Lucille tended him as of old, with the same unvarying patience and affection.

‘It is such a happiness to see you looking so much better, dear grandfather,’ she said, as she stood beside him while he ate his noontide mutton-chop, a simple fare which seemed particularly savoury after that diet of broths and jellies to which he had been kept so long.

‘Looking better am I?’ muttered Mr. Sivewright testily. ‘Then I wonder what kind of a spectre I looked when I was worse—Ugolino in a black-velvet skull-cap, I suppose. I tried to shave myself this morning, and the face I saw in the glass was ghostly enough in all conscience. However, Lucius says I’m better, and you say I’m better; so I suppose I am better.’

‘Lucius thinks we might all go to the country for a little while for change of air,’ said Lucille, ‘that is to say, you and I, and Lucius would be with us part of the time—just for a day or two—it’s so difficult for him to leave his patients.

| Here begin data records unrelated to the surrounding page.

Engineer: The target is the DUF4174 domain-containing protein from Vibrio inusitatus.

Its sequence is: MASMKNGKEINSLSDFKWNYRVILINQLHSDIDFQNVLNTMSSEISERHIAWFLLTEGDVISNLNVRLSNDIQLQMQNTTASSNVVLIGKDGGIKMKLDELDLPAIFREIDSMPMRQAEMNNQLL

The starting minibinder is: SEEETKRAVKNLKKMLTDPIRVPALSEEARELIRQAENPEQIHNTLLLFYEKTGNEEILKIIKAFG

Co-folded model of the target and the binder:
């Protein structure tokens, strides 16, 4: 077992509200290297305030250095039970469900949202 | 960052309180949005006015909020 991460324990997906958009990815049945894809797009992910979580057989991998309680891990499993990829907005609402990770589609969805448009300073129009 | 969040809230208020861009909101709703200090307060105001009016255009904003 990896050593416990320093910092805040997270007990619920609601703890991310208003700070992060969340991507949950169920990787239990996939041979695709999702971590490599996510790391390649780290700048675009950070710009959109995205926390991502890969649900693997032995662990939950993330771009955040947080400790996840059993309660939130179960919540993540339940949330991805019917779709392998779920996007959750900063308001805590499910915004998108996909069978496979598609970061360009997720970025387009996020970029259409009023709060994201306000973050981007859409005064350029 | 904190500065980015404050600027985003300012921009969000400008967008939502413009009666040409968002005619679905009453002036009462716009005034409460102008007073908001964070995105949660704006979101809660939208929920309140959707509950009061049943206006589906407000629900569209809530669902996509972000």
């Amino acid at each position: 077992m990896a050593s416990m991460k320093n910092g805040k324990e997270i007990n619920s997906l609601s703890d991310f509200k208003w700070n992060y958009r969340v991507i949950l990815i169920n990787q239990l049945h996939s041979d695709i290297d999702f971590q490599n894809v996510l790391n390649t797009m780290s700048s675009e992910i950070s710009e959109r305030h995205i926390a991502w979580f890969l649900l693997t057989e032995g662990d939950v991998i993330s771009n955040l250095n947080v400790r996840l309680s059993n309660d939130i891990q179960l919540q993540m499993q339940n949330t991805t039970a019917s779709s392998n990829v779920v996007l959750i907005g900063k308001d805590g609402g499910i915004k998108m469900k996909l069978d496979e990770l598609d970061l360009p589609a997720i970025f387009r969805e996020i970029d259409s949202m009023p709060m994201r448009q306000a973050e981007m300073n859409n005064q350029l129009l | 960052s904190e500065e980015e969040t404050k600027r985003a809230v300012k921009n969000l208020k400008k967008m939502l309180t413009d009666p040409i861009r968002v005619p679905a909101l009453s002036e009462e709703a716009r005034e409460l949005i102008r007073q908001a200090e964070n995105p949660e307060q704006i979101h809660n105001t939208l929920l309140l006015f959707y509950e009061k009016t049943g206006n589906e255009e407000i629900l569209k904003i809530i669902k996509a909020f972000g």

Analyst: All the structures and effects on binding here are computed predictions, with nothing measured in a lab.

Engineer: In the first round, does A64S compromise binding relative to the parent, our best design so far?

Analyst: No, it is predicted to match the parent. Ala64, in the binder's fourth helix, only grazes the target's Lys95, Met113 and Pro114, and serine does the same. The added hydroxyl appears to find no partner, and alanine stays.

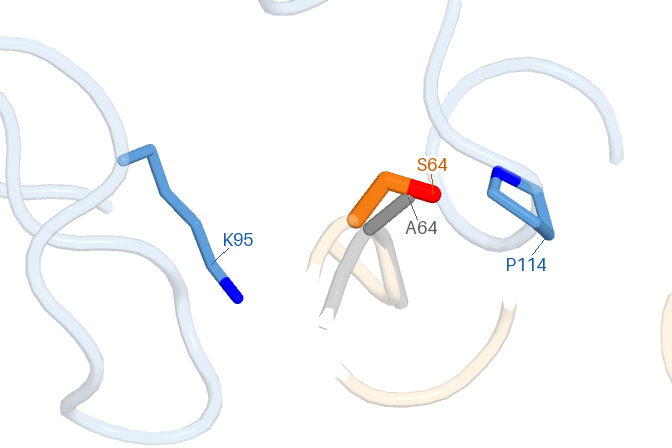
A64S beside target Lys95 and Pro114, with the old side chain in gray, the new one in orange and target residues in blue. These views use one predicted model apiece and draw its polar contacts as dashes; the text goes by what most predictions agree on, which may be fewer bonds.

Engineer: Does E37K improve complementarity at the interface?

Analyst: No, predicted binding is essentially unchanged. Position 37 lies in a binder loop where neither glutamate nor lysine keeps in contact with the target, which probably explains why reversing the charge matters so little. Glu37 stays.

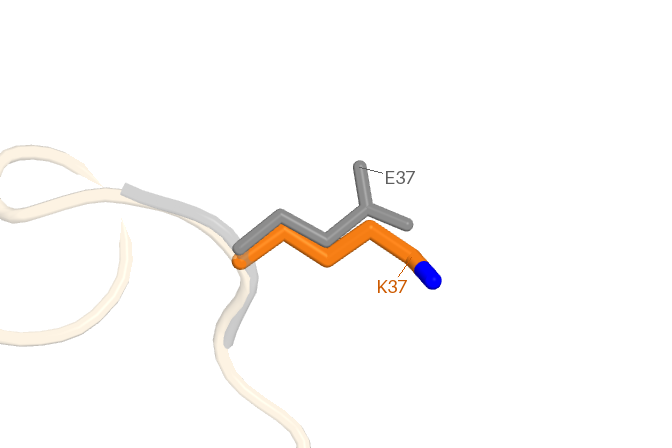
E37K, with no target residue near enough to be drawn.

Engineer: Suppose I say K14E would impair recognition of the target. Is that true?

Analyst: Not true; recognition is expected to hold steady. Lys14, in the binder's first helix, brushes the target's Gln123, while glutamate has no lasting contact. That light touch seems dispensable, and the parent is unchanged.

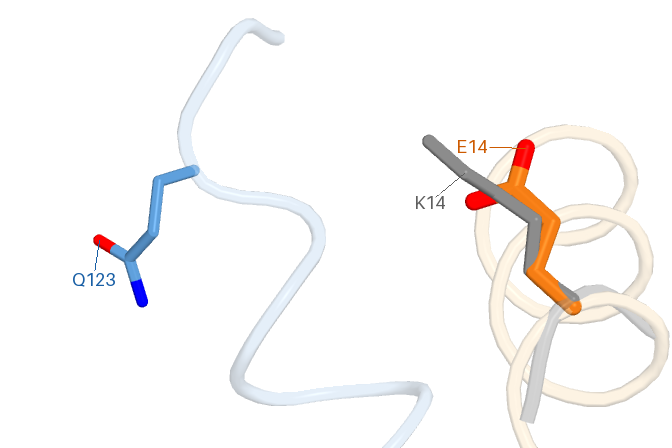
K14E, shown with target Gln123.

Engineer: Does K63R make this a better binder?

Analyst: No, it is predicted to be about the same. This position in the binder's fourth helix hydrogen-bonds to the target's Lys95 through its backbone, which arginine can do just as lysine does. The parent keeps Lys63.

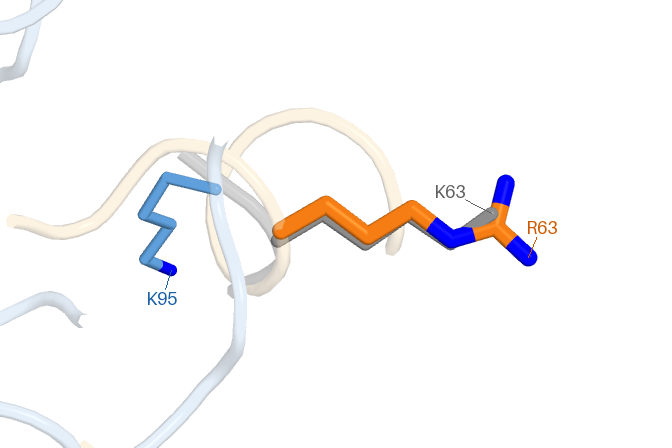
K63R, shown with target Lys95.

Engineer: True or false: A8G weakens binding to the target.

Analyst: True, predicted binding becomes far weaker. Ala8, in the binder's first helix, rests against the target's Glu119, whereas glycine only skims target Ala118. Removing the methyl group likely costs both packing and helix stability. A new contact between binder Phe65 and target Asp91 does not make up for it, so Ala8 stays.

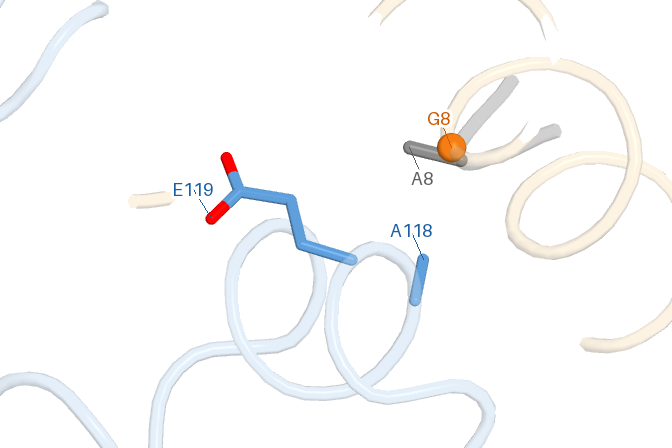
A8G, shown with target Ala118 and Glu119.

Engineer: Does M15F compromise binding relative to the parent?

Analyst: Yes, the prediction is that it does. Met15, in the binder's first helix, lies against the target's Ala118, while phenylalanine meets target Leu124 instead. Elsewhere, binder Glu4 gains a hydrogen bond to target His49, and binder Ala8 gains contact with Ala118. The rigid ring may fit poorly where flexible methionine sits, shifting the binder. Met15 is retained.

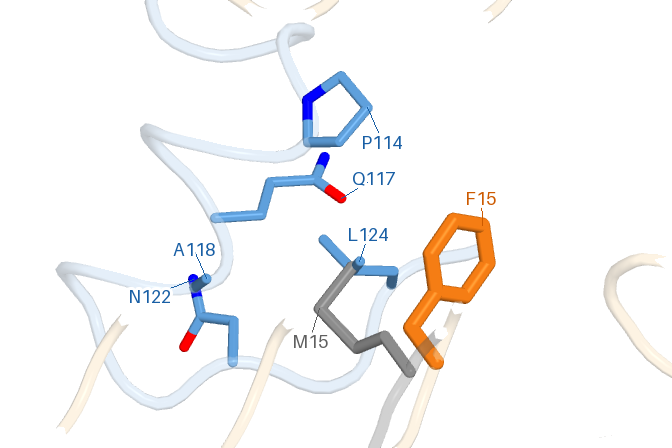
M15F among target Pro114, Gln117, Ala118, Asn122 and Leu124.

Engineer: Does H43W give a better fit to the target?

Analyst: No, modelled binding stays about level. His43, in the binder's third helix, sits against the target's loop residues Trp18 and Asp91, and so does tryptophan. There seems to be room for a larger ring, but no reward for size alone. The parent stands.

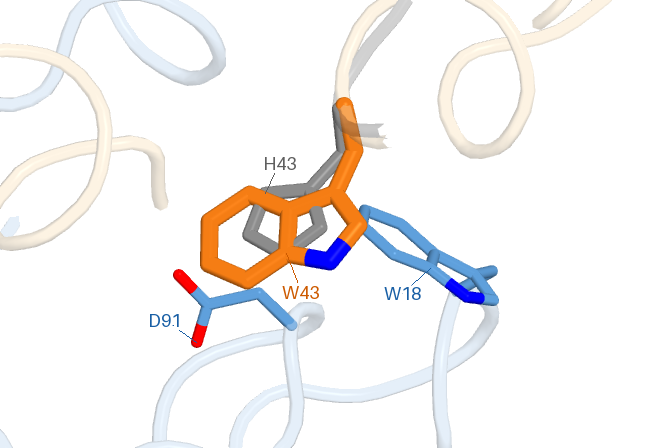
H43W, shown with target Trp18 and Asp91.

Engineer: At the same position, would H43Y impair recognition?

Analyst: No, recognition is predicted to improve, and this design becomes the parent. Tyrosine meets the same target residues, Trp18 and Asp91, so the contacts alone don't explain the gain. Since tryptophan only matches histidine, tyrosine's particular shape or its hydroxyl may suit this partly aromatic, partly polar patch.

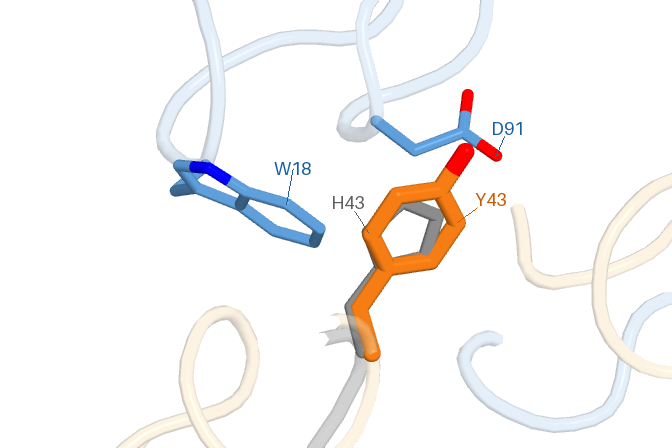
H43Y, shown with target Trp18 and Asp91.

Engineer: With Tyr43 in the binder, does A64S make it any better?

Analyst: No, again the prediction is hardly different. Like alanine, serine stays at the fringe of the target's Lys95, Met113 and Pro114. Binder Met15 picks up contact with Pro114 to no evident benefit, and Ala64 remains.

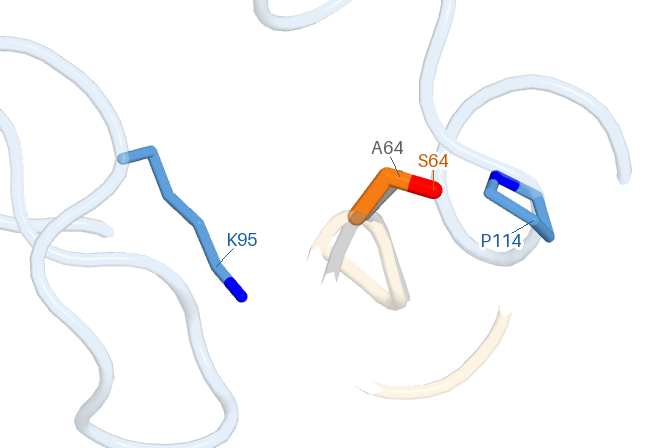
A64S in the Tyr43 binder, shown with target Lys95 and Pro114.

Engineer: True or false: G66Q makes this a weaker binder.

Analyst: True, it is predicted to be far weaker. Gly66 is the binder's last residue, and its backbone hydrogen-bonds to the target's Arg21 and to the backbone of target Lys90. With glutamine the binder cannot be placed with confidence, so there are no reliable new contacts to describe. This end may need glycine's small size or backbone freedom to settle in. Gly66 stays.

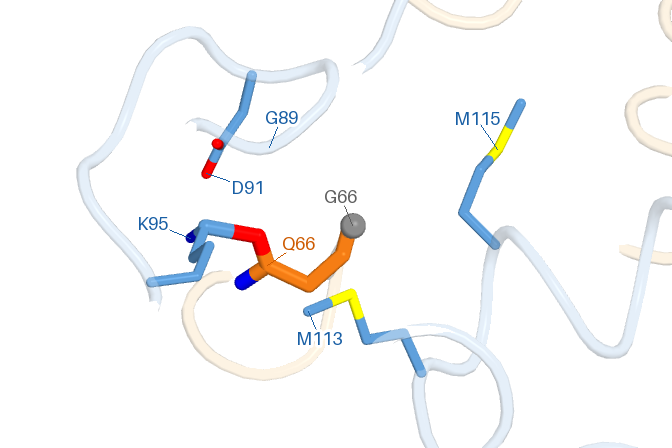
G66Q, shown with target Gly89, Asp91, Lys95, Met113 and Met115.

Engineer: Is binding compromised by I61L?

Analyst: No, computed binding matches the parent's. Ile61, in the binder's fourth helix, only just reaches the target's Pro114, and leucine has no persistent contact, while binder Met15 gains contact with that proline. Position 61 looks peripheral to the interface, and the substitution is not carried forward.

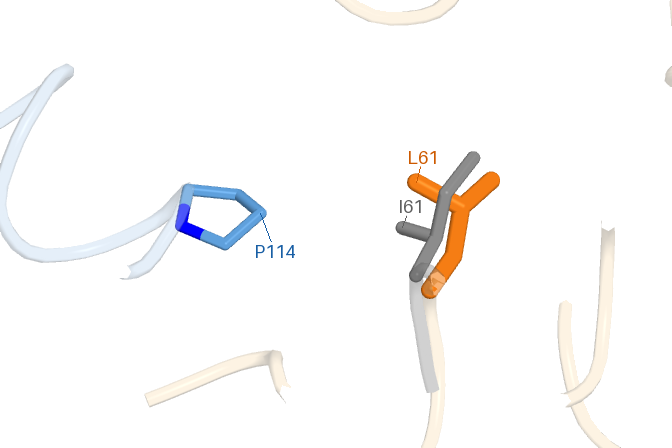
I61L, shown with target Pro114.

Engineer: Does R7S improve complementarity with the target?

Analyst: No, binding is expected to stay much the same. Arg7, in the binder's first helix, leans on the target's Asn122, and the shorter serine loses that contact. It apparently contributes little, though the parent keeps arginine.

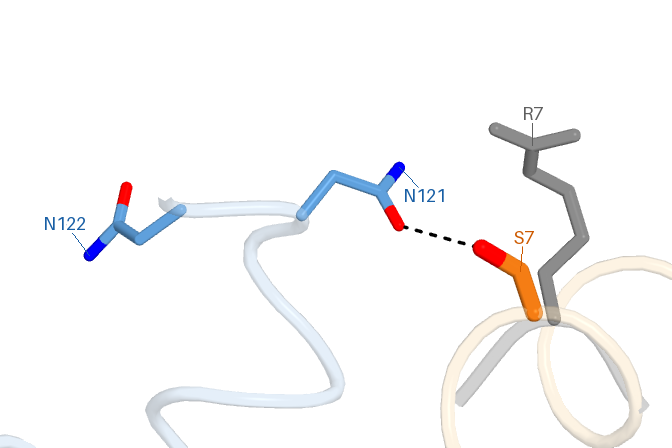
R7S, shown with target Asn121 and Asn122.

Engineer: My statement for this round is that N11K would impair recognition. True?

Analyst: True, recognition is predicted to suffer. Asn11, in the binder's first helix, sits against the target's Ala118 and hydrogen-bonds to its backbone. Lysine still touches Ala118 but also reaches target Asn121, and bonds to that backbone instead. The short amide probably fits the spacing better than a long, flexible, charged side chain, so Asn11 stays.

He says change of air would do you so much good.’

‘Does he indeed!’ exclaimed Mr. Sivewright, with an ironical air; ‘and pray who is to take care of my collection if I leave it? It has been robbed enough as it is.’

‘But, dear grandfather,’ remonstrated Lucille, ‘is not your health of more consequence than those things, however valuable they may be?’

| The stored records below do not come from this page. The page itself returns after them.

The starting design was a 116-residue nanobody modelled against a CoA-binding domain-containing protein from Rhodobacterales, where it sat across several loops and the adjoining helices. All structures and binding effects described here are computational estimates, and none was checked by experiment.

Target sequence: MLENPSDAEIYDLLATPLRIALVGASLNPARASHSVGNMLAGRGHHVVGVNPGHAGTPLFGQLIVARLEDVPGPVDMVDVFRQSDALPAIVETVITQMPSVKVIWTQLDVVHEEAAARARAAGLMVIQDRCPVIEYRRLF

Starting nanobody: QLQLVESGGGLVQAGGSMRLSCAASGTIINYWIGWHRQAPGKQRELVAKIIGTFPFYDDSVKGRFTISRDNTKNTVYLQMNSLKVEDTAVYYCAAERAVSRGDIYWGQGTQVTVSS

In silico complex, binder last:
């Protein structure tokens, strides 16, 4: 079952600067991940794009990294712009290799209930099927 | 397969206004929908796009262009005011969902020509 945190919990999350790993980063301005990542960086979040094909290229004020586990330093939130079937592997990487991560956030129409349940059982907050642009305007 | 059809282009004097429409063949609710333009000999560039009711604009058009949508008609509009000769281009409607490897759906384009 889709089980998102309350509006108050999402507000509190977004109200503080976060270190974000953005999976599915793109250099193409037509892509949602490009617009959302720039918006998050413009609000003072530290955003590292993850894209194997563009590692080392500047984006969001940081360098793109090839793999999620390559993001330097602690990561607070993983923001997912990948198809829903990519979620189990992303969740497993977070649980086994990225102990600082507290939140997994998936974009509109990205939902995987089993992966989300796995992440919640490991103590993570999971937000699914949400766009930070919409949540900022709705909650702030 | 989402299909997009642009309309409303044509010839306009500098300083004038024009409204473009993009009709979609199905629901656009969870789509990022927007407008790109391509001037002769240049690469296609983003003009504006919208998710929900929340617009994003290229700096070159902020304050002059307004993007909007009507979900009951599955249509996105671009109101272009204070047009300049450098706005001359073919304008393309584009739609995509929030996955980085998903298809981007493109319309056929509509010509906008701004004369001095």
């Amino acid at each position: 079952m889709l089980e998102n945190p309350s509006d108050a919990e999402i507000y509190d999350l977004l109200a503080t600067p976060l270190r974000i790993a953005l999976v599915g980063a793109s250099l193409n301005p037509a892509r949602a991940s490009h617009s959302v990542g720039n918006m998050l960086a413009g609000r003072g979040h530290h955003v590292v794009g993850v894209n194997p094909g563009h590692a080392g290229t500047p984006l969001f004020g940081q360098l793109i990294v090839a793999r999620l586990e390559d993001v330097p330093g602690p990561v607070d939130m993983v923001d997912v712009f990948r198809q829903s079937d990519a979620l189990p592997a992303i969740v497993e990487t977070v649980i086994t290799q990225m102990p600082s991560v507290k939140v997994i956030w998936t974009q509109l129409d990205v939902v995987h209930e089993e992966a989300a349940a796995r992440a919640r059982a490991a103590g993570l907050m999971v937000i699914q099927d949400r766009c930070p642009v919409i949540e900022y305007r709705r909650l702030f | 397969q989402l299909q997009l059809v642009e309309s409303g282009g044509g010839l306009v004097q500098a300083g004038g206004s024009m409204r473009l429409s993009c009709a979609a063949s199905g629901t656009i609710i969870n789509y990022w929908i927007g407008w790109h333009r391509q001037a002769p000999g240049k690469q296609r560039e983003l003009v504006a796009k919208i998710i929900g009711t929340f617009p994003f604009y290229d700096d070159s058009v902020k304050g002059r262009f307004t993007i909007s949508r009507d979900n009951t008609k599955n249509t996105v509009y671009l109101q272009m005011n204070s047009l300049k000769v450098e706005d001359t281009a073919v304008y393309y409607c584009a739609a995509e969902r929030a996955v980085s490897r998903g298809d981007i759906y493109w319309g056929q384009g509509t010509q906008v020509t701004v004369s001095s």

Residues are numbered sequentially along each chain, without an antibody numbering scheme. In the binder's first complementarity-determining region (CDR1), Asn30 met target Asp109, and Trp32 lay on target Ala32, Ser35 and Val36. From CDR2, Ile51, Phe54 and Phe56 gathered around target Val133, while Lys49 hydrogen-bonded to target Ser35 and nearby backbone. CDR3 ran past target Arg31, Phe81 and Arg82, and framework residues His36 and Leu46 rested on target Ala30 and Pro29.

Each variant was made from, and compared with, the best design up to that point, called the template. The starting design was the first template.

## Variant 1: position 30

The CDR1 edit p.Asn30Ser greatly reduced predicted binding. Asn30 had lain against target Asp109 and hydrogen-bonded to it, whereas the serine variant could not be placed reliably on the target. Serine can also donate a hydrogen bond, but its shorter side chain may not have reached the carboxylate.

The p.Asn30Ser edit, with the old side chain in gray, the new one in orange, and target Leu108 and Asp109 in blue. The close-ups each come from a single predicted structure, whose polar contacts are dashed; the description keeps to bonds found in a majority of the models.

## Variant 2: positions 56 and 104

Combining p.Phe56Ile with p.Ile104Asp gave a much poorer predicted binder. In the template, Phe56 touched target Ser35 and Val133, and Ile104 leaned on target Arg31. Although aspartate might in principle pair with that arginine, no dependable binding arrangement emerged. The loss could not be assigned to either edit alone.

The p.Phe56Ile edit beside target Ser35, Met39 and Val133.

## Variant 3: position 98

‘No, child; for to gather those things together I sacrificed all that other men call ease. Am I to lose the fruit of a lifetime? It is hard enough to be robbed of any portion of it. Let me keep what remains. I shall have no more rest till I am able to go through my catalogue, and see how much I have lost.’

‘Could not I do that?’

‘No, Lucille; no one knows the things properly except myself. Wincher knew a good deal, for I was weak enough to trust him fully. He knew what I paid for everything, and the value I set upon it. He was the only man I ever trusted after my son deceived me; and you see my reward. He took advantage of my helplessness to betray me.’

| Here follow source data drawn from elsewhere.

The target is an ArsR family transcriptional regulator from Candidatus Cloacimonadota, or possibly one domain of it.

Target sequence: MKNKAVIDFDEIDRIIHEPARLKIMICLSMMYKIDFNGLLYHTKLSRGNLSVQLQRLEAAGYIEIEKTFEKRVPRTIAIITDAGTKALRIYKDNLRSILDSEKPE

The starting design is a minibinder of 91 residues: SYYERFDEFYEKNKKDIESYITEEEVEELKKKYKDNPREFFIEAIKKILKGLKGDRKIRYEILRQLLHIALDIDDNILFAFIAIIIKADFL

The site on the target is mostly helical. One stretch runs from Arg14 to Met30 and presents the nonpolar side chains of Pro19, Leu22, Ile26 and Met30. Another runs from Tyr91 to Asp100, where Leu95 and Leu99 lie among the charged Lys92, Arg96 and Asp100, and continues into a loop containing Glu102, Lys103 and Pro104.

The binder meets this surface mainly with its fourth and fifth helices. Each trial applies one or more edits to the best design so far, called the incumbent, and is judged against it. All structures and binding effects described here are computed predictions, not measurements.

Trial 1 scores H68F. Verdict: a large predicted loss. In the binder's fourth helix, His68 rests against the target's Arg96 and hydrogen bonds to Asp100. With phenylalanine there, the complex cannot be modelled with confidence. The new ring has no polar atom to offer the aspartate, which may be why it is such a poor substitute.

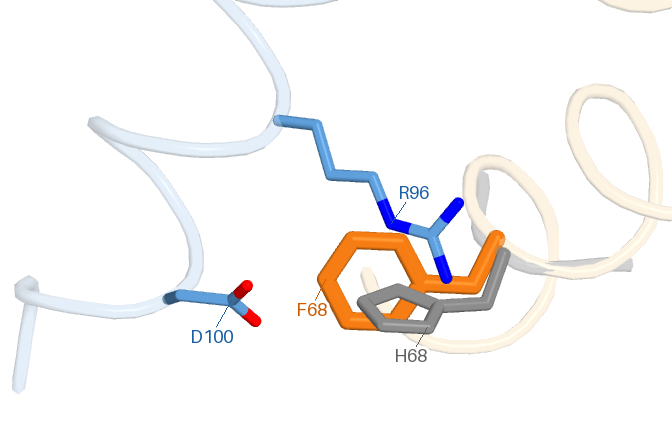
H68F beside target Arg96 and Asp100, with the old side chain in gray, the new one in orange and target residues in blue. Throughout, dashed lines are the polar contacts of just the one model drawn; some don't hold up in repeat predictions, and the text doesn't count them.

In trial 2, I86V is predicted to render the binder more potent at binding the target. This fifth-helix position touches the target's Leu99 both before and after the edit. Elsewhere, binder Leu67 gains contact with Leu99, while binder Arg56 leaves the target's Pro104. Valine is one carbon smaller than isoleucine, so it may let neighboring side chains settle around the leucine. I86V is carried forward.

Lucille gave a little choking sigh. She felt that the time had come for her to speak. That poor faithful old servant must no longer appear despicable in the eyes of the master he had served so well. She must make her confession to her grandfather as she had made it to Lucius.

‘I wish Lucius were here to speak for me,’ she thought; and then, ashamed of this moral cowardice, she knelt down beside Homer Sivewright’s chair, and took his hand in hers timidly, hardly knowing how to begin.

‘I’m not angry with you, child,’ he said gently, interpreting that timid clinging touch as a remonstrance. ‘You have been true and faithful. But women are like dogs in the fidelity of their attachments. One hardly counts them when one considers the baseness of mankind.’

‘O grandfather, I have not been quite faithful. I meant to do what was right—only—only I obeyed my heart, and wavered from the strict line of duty. It was my fault that you were robbed.’

‘Your fault? Nonsense, child! That poor little head of yours isn’t right yet, or you would not talk so.’

‘It is the truth, grandpapa,’ said Lucille, and then told her story—told how the wanderer had pleaded, and how, touched by his houselessness and seeming destitution, she had admitted him in secret to the shelter of his father’s roof.

The old man listened with sublime patience. Another evidence of how vile a thing was this dead son, whom he had mourned with that strange unreasoning tenderness which death will awaken in the coldest hearts.

‘Say no more, child,’ he said gently, when Lucille had pleaded for pardon almost as if the wrong done by Ferdinand Sivewright had been wholly hers. ‘You were foolish and loving, and pitied him and trusted him, although I had often warned you that he was of all men most unworthy of pity or trust. Don’t cry, Lucille; I’m not angry with you. Perhaps I might have been persuaded to believe in him myself if he had pleaded long enough. That tongue of his was subtle as the serpent’s. And so it was my son who robbed me! He crept into my house in secret, and used his first opportunity to plunder. He is dead; let us forget him. The tenderest mercy God and man could show him would be oblivion.’

And from this hour Homer Sivewright spoke of his son no more.